Accion Venture Lab helped innovative fintech startups weather the crisis and continue finding ways to leverage technology to support struggling clients. For example, Field Intelligence applies AI and data analytics to help community pharmacies in Nigeria and Kenya manage inventory—and stay focused on treating an increase in customers who are avoiding hospitals. Our strategic partners at Quona Capital also announced the final close of the Accion Quona Inclusion Fund, with $203 million in commitments from an array of investors and significantly exceeding its $150 million target. The fund is investing in scalable technology companies around the world that are expanding access to financial services.
Our work in the U.S. work took major strides to help small business owners struggling with the pandemic and longtime challenges of racial injustice and inequality.

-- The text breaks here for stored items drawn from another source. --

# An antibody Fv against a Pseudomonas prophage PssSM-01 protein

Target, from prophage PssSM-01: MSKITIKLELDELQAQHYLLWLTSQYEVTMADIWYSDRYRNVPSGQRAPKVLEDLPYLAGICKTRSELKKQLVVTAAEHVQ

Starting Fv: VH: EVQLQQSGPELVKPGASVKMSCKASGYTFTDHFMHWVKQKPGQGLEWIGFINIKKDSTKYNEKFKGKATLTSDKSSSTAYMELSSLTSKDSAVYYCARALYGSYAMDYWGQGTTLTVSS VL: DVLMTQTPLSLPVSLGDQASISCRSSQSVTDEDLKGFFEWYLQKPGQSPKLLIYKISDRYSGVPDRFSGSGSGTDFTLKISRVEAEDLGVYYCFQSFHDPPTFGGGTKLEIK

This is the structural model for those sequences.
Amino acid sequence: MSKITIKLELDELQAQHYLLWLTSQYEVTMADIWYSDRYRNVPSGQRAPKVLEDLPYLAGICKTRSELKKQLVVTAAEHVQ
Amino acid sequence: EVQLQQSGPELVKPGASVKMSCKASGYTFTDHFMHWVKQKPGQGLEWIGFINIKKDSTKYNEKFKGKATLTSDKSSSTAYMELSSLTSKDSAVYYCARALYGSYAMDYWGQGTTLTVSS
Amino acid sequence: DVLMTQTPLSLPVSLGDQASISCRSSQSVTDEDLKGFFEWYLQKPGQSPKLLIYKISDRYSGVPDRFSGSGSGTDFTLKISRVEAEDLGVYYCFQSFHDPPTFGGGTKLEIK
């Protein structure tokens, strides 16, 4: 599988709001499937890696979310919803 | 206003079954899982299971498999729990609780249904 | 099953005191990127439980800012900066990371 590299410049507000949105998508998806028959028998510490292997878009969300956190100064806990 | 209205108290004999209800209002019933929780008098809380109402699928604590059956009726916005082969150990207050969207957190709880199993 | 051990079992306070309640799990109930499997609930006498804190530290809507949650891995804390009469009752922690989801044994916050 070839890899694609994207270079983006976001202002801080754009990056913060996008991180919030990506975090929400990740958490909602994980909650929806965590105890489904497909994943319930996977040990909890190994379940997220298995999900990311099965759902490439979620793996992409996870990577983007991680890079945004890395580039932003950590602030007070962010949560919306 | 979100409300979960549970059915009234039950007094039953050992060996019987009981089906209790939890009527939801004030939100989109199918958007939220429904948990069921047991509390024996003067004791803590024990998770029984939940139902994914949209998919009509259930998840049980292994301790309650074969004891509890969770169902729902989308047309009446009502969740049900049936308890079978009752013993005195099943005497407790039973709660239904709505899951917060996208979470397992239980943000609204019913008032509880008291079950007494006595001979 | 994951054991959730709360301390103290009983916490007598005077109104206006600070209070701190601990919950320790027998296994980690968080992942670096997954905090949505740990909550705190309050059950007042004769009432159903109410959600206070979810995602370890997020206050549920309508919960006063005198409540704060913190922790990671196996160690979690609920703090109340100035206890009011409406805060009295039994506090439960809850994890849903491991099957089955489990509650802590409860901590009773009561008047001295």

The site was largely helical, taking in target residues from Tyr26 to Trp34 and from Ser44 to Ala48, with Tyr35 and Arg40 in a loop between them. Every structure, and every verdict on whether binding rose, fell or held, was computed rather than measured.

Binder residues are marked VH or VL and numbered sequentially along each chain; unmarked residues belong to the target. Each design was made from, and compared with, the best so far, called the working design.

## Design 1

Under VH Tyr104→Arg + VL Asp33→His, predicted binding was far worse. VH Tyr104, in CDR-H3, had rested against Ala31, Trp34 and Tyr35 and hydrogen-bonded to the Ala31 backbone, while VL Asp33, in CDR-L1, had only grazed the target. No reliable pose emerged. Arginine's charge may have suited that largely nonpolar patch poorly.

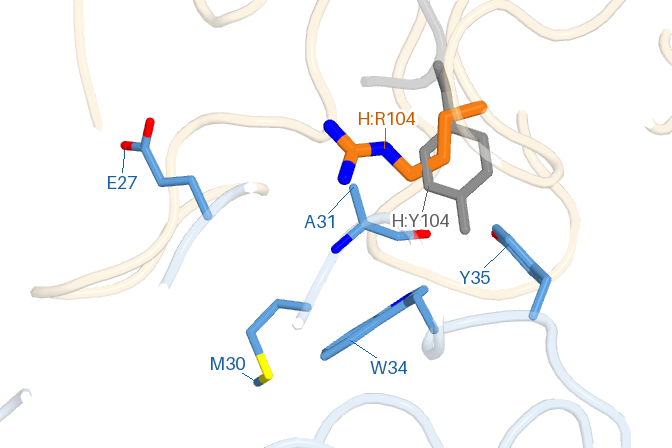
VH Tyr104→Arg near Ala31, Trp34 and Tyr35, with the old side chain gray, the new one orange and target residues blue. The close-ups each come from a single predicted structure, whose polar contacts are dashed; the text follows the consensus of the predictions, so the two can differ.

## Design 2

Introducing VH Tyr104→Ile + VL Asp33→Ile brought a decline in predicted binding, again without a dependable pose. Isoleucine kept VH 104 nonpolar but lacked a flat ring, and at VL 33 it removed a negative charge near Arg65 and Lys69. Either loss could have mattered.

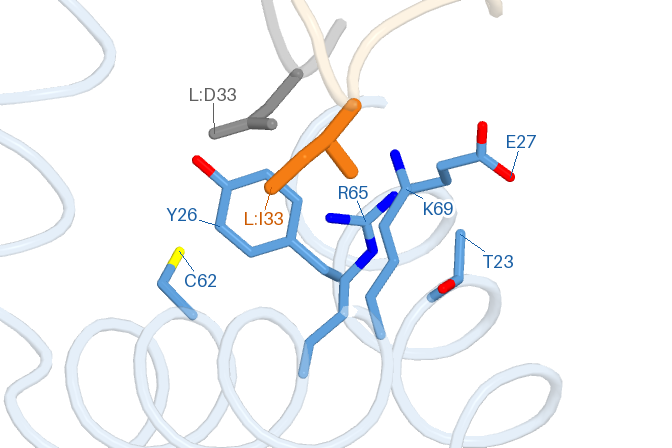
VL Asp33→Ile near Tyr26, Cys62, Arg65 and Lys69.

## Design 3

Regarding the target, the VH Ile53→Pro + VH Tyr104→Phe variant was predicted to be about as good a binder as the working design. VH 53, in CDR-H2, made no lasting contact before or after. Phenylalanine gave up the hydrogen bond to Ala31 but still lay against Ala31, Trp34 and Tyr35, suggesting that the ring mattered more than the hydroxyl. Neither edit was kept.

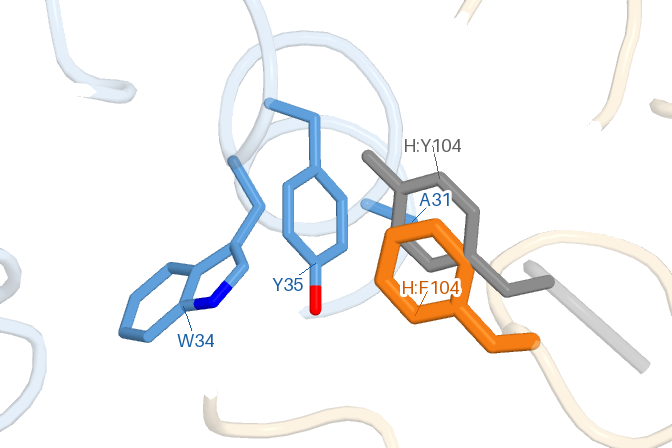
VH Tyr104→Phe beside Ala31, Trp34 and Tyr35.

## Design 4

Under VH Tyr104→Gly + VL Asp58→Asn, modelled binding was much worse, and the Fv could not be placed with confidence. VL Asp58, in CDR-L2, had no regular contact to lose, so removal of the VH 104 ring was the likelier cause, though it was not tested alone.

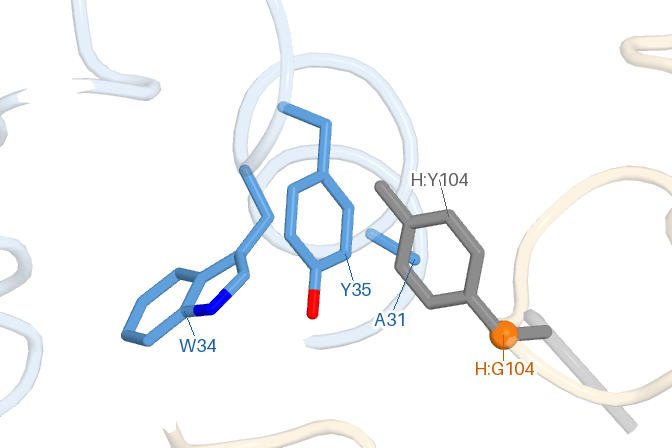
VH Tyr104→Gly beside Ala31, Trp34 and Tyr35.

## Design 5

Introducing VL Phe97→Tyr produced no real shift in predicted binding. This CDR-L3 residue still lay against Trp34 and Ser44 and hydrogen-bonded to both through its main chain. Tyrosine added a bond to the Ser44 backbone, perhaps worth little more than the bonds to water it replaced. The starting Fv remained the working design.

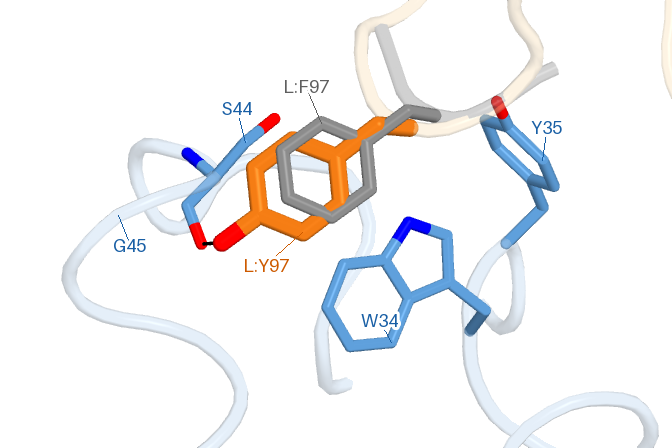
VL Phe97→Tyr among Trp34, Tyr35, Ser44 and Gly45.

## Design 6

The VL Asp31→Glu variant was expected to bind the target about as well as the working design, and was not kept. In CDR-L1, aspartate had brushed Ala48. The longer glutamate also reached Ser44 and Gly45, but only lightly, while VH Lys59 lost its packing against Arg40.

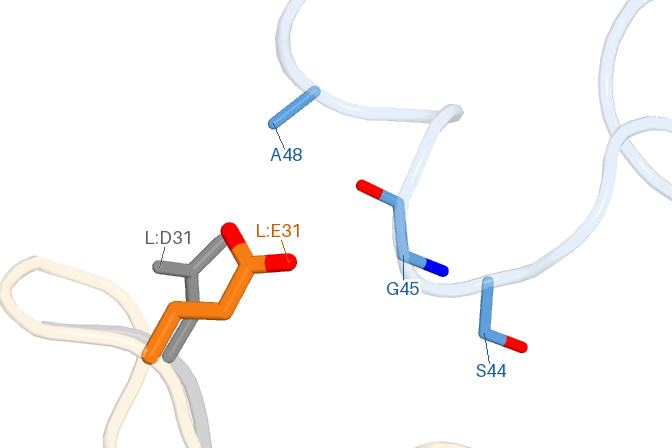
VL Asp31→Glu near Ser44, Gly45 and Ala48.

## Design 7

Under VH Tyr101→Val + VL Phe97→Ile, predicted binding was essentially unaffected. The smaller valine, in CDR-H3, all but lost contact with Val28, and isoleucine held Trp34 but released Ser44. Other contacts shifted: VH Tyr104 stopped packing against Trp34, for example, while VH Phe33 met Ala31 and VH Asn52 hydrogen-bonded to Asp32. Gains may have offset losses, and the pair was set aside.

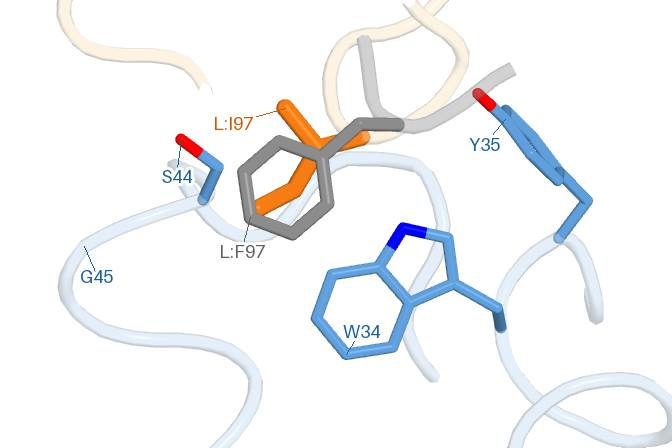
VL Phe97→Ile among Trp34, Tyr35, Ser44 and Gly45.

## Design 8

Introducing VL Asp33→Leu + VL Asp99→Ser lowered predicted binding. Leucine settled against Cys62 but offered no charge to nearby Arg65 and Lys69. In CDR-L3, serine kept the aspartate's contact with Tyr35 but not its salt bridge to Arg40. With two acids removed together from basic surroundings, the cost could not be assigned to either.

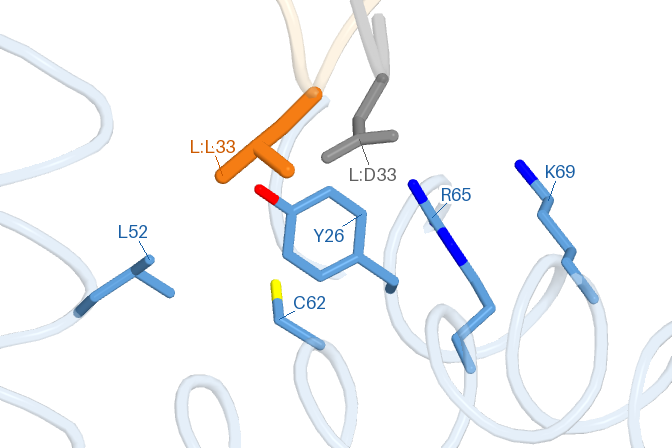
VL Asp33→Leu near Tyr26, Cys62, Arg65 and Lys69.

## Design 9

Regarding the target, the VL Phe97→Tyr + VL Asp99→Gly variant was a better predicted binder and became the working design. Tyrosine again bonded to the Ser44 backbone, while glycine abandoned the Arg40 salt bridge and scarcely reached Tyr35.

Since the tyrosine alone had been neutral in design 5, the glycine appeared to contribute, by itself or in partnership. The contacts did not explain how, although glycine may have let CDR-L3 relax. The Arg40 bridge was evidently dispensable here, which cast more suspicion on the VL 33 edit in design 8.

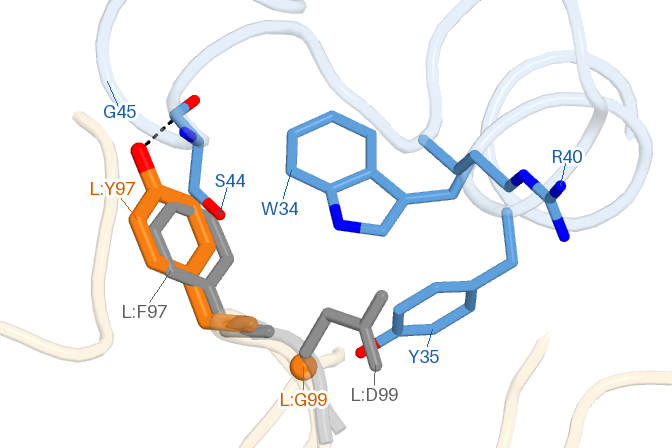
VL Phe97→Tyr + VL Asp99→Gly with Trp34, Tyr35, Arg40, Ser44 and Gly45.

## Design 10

Accion Opportunity Fund, the nation’s leading nonprofit small business lender, was the primary beneficiary of Small Business Live, a virtual music experience focused on supporting minority-owned small businesses, featuring performances by superstars 2 Chainz, Brandi Carlile, Brittany Howard, Leon Bridges, and Ms. Lauryn Hill. Author and philanthropist MacKenzie Scott donated $15 million, the largest gift in Accion Opportunity Fund’s history, to help businesses owned by people of color, women, and immigrants. And American Express partnered with Accion Opportunity Fund to provide minority-owned businesses with increased access to capital to help them grow and thrive, as part of a $1 billion initiative to promote racial, ethnic, and gender equity for colleagues, customers, and communities.

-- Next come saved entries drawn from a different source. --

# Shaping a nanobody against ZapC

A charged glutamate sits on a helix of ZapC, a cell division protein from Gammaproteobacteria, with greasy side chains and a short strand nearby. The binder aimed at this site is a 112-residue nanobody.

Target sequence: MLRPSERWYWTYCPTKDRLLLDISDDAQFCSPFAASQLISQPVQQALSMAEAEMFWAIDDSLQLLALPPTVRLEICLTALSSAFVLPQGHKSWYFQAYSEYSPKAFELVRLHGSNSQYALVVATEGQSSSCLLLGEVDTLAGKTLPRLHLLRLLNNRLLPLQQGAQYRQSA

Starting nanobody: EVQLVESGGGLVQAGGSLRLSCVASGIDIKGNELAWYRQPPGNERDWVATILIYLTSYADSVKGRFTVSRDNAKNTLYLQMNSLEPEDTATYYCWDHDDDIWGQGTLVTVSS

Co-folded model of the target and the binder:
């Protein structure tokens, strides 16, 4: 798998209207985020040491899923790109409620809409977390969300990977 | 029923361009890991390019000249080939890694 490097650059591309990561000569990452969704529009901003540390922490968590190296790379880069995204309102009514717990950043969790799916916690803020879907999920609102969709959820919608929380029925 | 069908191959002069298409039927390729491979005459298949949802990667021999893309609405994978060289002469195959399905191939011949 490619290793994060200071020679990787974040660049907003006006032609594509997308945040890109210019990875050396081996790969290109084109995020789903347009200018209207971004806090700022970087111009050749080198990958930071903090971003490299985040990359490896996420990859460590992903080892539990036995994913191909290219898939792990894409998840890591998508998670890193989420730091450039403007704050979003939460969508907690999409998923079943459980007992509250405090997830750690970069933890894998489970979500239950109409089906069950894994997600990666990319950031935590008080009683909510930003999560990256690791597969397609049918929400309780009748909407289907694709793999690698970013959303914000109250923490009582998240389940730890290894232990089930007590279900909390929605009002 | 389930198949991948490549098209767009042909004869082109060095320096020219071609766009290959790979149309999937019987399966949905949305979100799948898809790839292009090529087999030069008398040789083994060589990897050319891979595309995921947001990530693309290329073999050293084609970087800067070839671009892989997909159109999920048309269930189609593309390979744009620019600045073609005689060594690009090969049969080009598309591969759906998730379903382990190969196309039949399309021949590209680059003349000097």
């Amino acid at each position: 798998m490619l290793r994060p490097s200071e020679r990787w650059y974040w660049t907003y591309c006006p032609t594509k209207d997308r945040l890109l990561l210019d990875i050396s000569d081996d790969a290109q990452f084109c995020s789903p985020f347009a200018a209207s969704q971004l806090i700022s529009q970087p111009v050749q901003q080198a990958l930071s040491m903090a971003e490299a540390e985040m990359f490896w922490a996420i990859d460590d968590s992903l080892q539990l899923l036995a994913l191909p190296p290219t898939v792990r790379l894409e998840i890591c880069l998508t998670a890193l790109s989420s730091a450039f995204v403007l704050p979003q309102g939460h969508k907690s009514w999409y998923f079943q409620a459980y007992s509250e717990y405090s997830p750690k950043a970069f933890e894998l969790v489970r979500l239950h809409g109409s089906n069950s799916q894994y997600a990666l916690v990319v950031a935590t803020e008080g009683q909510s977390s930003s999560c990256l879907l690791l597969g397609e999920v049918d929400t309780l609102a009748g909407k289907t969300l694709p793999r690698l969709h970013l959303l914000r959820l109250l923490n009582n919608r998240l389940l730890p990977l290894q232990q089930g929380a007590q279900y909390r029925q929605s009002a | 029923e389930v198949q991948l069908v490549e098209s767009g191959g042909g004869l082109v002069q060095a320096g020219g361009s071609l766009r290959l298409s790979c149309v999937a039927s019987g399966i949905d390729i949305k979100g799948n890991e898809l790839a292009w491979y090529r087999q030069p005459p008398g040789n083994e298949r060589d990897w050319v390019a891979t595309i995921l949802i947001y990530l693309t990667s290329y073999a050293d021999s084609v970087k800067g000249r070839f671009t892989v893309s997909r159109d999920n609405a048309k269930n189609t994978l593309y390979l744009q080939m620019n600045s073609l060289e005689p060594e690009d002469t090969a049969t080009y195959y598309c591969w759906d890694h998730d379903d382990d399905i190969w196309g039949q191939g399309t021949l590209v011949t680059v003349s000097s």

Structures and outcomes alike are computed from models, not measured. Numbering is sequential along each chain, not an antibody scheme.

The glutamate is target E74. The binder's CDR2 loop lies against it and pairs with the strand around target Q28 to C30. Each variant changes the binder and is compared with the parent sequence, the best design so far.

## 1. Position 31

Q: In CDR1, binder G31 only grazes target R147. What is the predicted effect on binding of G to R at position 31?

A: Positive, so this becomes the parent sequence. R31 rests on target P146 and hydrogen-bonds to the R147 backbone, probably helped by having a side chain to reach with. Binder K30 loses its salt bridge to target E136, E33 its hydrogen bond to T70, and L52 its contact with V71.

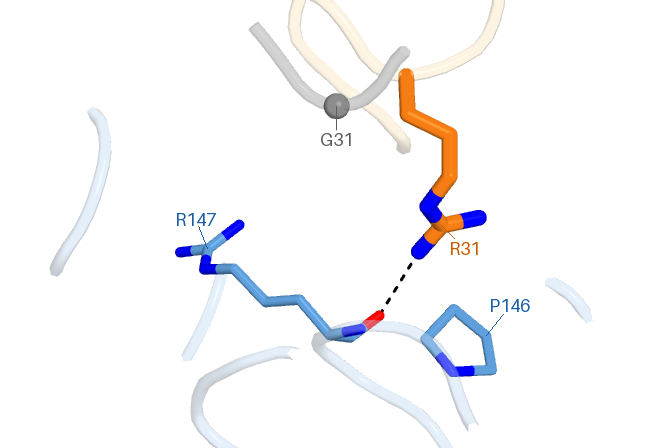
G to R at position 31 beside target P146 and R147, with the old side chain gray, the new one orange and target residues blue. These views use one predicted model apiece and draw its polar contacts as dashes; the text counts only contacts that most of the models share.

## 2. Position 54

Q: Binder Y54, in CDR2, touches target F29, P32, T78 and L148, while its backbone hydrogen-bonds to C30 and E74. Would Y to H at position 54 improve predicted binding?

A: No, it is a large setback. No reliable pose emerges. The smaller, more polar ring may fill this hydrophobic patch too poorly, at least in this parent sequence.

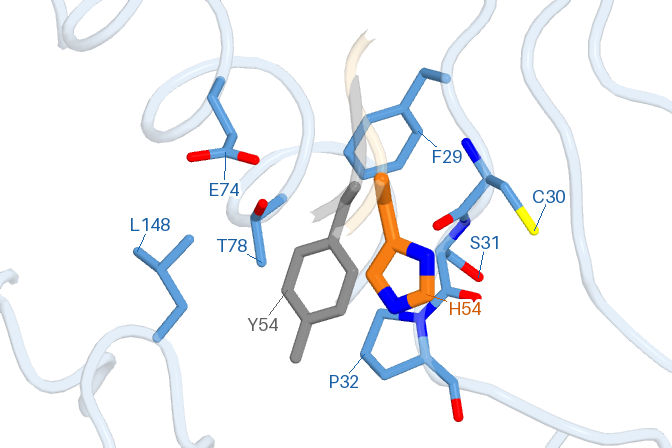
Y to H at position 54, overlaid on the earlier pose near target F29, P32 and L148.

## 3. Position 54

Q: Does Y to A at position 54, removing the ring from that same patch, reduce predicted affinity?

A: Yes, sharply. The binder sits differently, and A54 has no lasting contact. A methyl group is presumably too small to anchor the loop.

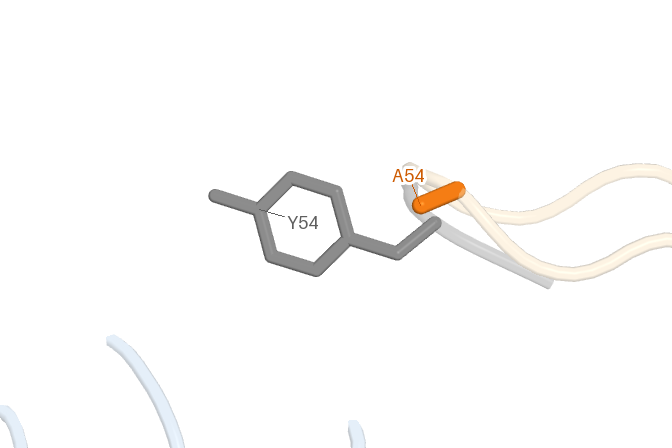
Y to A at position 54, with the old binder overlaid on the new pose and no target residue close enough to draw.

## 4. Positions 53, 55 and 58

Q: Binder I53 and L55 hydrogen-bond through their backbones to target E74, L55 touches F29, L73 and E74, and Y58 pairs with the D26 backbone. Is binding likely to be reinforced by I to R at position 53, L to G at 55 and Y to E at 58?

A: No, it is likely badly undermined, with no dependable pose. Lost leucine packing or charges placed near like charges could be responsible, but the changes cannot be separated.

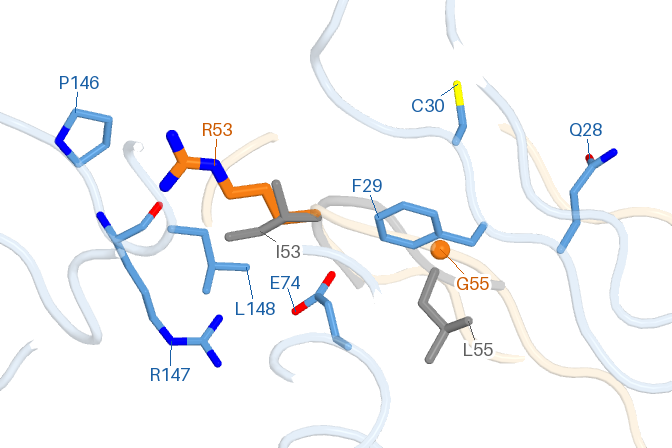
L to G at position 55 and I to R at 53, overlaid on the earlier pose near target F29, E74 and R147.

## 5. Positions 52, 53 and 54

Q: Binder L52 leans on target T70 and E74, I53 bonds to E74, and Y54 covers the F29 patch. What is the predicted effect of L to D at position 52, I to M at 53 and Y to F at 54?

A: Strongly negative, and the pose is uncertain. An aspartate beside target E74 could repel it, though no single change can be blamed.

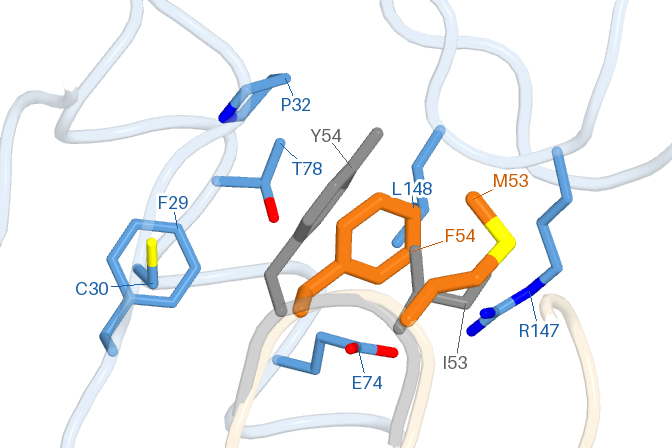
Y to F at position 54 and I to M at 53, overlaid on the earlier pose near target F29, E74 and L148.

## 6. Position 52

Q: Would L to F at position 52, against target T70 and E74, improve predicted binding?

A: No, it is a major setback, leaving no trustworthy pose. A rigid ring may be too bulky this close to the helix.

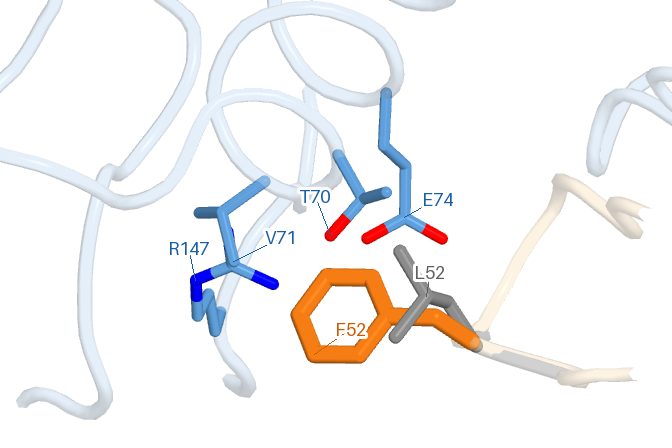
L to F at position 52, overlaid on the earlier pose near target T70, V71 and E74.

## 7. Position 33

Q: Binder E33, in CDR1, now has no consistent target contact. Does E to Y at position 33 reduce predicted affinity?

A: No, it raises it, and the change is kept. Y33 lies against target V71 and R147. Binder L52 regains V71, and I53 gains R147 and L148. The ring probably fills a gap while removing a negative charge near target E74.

This year also included a difficult loss for the Accion family. Accion’s founder, Joseph H. Blatchford, passed away last month at the age of 86. Joe was a courageous, charismatic leader who overcame cultural and economic differences to help disadvantaged people around the world.
Joe’s pioneering work built the foundation for Accion, without which we couldn’t find new ways to support vulnerable people around the world. I am thankful to be part of this very dedicated team, and I thank all the supporters that help Accion and our partners continue our work to build resilience in very challenging times.